• _Problem details_: Every line in the records below with the string "among" is to be copied out.

Supplied data below:

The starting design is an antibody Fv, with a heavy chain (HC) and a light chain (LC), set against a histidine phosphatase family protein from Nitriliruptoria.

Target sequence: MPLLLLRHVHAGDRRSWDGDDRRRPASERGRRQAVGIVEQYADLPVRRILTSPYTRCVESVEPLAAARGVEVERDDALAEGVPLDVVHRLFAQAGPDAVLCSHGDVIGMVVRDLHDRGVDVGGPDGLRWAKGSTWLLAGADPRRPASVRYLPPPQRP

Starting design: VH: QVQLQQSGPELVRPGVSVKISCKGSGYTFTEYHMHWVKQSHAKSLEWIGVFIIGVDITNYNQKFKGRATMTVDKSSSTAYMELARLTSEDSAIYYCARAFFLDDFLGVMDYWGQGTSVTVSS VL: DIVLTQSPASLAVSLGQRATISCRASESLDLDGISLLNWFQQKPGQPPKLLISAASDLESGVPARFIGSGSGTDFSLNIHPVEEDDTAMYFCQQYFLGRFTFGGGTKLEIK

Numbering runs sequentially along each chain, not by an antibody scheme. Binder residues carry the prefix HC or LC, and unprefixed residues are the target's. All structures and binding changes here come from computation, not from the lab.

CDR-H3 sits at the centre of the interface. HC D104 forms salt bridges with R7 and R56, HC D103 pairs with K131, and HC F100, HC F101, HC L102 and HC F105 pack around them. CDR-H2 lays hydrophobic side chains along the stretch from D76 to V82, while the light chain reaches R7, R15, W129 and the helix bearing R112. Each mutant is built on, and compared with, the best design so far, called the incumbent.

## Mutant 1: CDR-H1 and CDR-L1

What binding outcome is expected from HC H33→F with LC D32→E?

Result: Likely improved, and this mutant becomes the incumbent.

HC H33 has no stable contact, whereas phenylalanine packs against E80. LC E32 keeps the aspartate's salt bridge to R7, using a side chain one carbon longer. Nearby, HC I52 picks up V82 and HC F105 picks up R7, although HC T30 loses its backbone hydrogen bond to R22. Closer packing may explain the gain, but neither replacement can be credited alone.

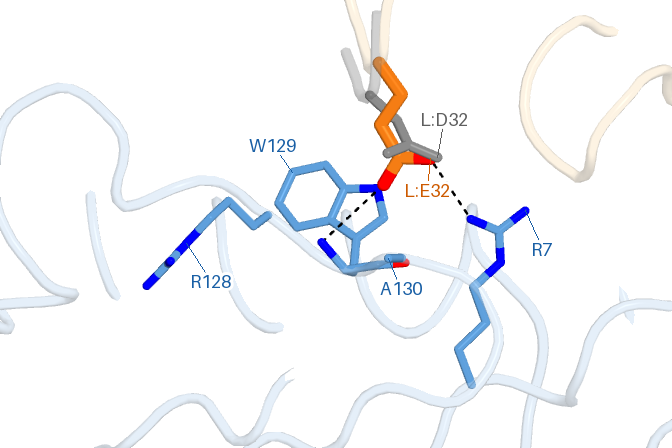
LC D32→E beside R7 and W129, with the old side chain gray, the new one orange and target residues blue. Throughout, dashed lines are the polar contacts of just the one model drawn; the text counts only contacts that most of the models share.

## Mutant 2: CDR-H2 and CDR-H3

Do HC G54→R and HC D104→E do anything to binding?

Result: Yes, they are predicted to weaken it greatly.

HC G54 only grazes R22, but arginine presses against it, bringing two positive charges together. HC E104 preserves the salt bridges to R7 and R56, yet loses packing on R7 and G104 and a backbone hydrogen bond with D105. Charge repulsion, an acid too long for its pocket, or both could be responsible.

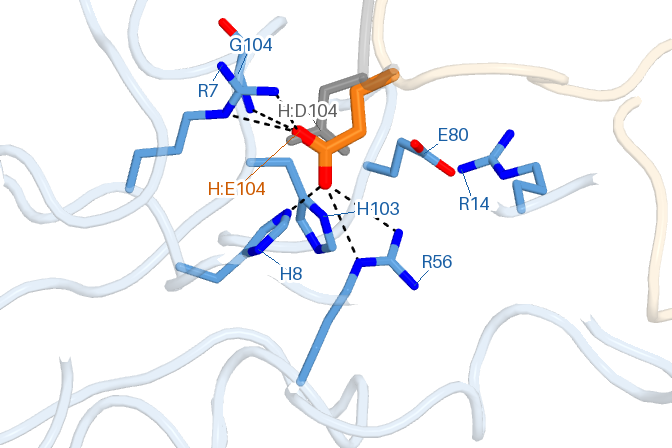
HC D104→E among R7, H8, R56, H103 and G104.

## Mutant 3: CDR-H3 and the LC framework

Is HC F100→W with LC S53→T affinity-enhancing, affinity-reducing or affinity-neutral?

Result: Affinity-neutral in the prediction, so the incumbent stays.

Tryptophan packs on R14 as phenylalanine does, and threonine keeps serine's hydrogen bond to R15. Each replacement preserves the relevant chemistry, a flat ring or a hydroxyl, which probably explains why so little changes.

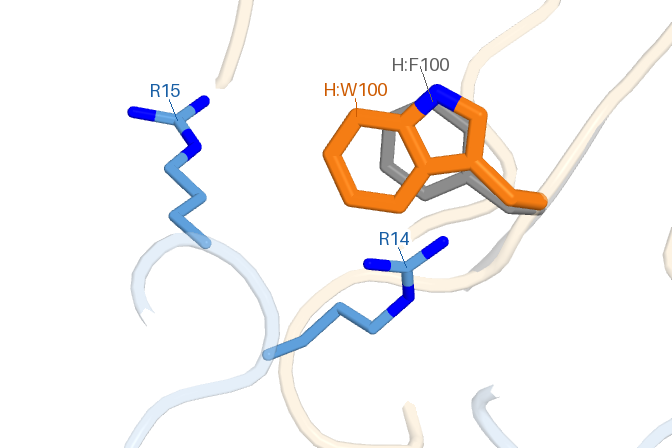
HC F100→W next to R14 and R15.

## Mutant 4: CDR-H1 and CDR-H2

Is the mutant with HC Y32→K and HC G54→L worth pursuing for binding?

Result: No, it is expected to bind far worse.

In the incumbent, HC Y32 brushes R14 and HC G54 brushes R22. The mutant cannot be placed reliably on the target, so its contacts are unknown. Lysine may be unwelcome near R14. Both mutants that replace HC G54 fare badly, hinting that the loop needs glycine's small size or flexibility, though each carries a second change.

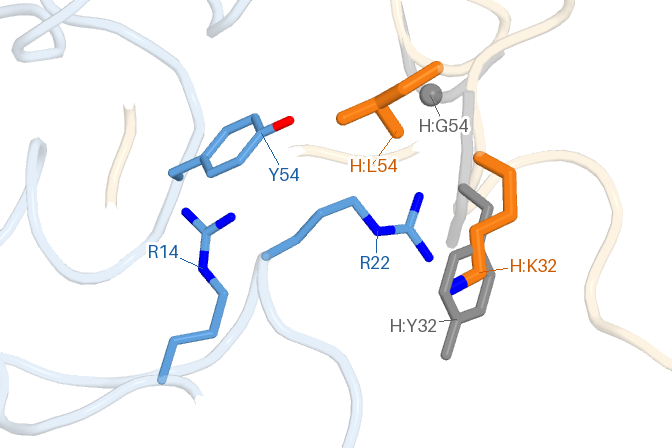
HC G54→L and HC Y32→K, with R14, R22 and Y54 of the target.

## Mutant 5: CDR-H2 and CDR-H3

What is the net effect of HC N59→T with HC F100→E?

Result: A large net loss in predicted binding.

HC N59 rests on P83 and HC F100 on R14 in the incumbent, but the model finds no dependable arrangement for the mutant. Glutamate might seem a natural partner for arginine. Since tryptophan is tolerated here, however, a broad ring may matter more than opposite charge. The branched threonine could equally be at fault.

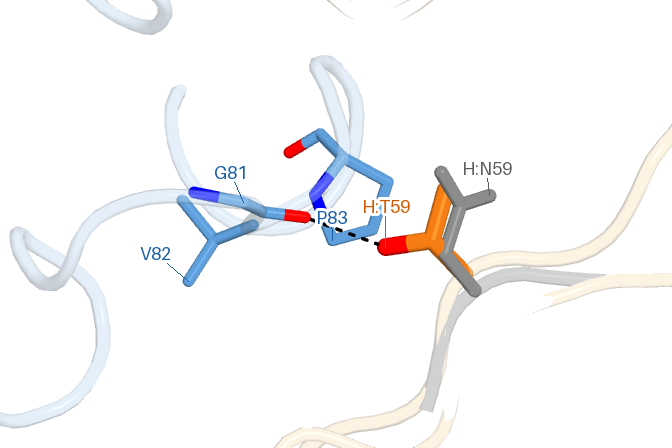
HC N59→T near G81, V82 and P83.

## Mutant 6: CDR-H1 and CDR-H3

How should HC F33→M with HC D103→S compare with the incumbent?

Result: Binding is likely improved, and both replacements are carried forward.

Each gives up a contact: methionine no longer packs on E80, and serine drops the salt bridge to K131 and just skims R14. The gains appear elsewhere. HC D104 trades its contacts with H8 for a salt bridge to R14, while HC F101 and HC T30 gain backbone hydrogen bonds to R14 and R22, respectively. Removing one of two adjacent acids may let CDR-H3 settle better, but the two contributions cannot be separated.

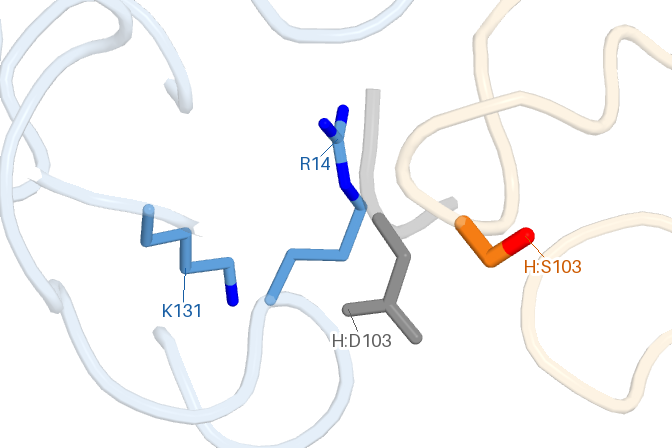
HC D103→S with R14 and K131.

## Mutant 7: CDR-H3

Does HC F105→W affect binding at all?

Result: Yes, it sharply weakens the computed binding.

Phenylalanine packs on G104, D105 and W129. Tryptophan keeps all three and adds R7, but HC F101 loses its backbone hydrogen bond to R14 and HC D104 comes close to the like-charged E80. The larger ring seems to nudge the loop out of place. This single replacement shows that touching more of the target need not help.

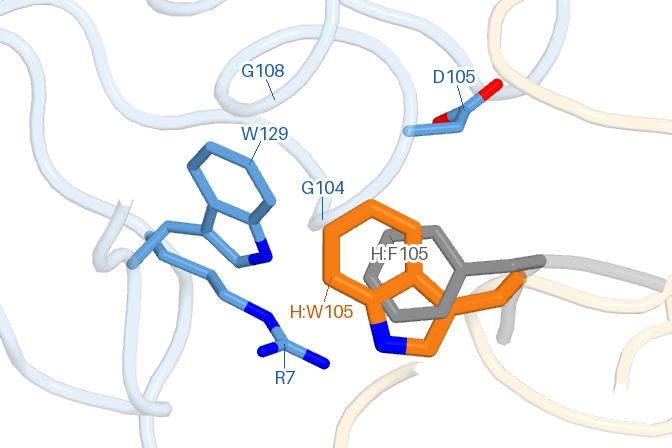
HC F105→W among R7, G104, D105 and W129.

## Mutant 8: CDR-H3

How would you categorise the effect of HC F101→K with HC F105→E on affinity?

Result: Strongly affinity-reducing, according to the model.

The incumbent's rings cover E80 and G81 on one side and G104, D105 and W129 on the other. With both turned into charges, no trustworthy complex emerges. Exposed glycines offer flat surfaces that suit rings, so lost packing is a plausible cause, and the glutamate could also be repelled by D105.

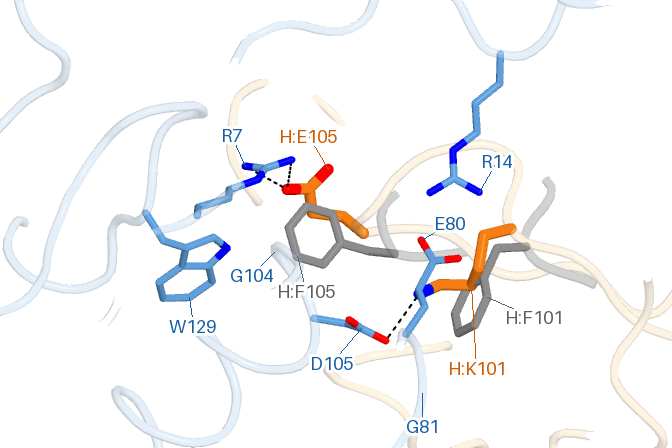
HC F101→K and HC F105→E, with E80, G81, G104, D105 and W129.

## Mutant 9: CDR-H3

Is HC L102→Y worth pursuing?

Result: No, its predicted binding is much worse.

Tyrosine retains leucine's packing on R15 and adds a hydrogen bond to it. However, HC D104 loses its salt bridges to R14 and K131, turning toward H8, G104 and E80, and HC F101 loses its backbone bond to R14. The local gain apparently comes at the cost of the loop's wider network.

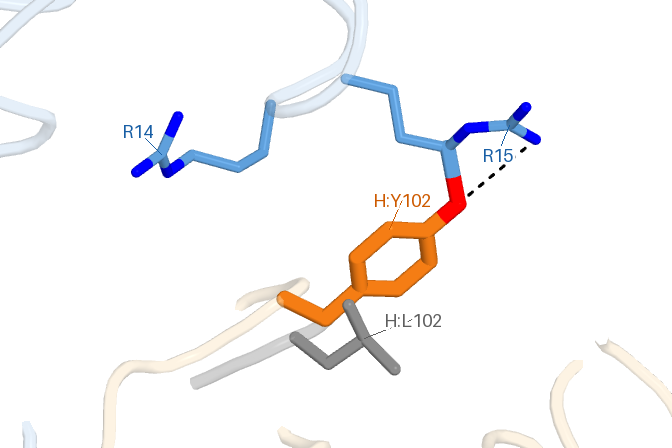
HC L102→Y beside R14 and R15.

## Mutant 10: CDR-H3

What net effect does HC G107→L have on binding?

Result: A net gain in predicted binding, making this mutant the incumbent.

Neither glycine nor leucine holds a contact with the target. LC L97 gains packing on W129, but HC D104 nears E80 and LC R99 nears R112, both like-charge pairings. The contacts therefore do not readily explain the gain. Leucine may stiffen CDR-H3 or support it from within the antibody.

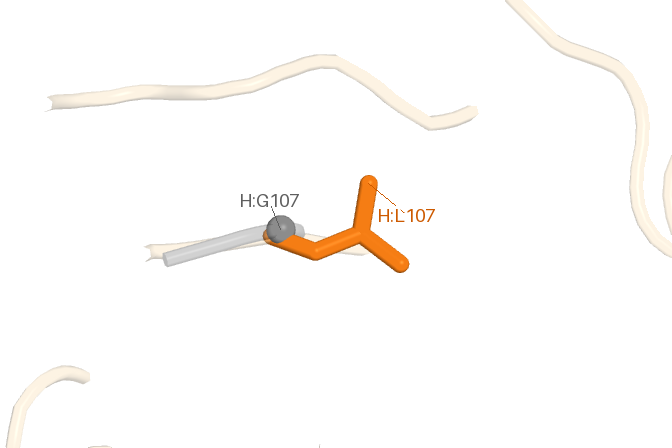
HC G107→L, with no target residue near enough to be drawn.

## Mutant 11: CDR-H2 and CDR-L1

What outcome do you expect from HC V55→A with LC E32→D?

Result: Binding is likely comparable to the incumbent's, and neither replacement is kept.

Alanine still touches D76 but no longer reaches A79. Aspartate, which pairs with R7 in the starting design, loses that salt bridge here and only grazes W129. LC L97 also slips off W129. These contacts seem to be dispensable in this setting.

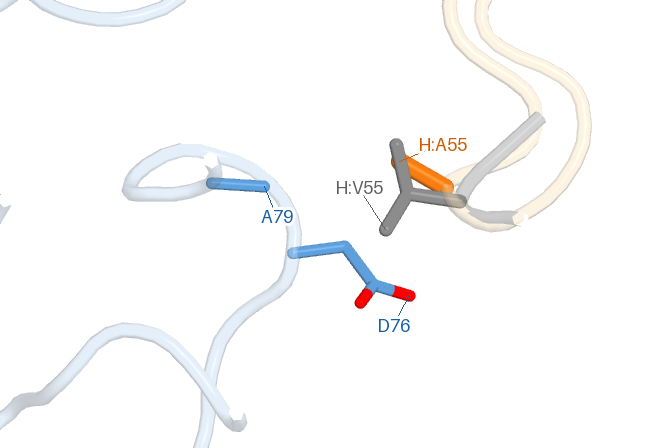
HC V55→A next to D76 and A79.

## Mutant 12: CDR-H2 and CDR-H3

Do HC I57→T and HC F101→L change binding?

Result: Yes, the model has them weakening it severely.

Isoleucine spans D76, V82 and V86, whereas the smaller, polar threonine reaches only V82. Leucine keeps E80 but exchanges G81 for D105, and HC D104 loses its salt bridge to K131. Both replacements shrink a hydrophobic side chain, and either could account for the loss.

End of Supplied data.

• _Answer to the problem_:
HC D104→E among R7, H8, R56, H103 and G104.
HC F105→W among R7, G104, D105 and W129.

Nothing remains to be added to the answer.